A Câmara Legislativa do Distrito Federal (CLDF) entrou no centro de uma grave crise institucional após denúncias de possível monitoramento indevido de servidores e acessos realizados na rede interna da Casa. O presidente da CLDF, Wellington Luiz, confirmou que irá encaminhar o caso à Polícia Civil do Distrito Federal e ao Ministério Público do Distrito Federal e Territórios para apuração de eventuais crimes relacionados ao sistema de tecnologia da informação do Legislativo local.
A medida ocorre paralelamente à abertura de um Processo Administrativo Disciplinar (PAD), instaurado na última segunda-feira (11), para investigar possíveis irregularidades envolvendo o setor de informática da Casa.
Ferramenta de monitoramento gera suspeitas
As suspeitas surgiram após denúncias anônimas encaminhadas à Ouvidoria da CLDF e ao sindicato dos servidores.

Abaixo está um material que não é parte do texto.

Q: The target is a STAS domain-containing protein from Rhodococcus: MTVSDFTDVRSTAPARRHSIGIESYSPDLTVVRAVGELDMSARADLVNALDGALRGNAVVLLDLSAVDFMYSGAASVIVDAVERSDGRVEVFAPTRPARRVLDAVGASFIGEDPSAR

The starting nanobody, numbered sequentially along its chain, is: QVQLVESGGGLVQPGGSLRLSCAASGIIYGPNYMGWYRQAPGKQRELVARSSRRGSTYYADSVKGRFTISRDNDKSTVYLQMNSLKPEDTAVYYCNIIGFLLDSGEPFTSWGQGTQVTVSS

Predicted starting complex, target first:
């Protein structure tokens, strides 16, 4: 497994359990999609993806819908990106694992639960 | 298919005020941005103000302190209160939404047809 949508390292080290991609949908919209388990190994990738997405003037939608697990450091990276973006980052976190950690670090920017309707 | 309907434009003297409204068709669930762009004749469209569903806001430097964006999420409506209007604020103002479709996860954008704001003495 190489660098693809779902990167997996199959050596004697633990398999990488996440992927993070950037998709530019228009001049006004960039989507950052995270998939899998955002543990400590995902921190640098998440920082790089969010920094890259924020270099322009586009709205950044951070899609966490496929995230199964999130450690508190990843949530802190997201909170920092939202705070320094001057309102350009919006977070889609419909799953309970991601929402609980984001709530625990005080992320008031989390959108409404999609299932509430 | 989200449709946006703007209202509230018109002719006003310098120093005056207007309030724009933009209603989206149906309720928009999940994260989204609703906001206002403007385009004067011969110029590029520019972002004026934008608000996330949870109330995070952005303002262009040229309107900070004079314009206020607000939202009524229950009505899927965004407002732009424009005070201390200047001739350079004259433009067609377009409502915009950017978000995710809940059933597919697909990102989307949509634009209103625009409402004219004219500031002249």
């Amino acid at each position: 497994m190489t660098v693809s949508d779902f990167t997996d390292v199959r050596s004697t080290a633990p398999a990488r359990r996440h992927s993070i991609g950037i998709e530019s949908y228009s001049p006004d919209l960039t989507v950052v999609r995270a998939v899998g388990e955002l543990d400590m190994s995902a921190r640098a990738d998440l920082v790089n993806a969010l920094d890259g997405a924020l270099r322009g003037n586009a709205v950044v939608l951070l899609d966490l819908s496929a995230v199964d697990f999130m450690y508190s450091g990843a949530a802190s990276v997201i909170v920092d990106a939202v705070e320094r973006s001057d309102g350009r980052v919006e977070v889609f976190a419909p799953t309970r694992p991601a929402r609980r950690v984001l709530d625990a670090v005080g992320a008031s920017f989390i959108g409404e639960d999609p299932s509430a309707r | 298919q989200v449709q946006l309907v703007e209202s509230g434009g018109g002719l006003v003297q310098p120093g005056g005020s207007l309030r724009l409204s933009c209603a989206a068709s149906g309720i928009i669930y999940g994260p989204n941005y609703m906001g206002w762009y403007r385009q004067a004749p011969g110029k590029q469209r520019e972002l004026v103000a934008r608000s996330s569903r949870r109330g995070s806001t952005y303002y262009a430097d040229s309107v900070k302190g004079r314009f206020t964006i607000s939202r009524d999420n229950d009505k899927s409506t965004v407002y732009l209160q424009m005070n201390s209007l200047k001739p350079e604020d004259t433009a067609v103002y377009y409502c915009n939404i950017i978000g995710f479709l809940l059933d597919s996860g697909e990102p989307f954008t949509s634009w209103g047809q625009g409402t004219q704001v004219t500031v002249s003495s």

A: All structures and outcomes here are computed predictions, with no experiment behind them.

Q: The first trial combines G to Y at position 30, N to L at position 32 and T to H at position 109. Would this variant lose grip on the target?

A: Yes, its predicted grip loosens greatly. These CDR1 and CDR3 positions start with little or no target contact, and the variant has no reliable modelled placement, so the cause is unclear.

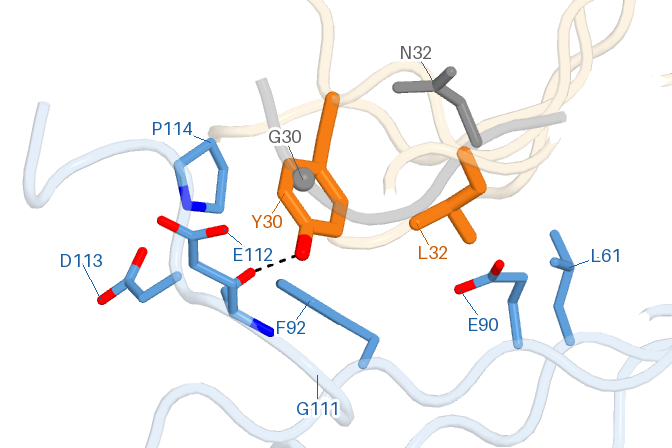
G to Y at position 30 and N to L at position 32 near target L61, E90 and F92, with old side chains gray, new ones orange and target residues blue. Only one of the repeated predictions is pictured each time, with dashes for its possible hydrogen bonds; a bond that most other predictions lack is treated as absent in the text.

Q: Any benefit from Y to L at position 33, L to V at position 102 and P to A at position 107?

Segundo os relatos, uma funcionalidade conhecida como “Deep Inspection” teria sido ativada na rede corporativa no fim de março.
Embora o recurso seja utilizado em ambientes de segurança cibernética para reforçar a proteção contra ataques digitais, a ferramenta também permite monitorar detalhadamente o tráfego de dados e os sites acessados pelos usuários conectados à rede interna.
De acordo com os denunciantes, a implementação ocorreu sem comunicação oficial aos servidores, sem deliberação prévia do Comitê Gestor de Dados e sem conhecimento formal do encarregado de proteção de dados da CLDF.
Outro ponto considerado grave é a suspeita de que a execução do serviço tecnológico teria ocorrido antes mesmo da conclusão do processo licitatório destinado à contratação da solução, o que pode indicar ausência de cobertura contratual adequada.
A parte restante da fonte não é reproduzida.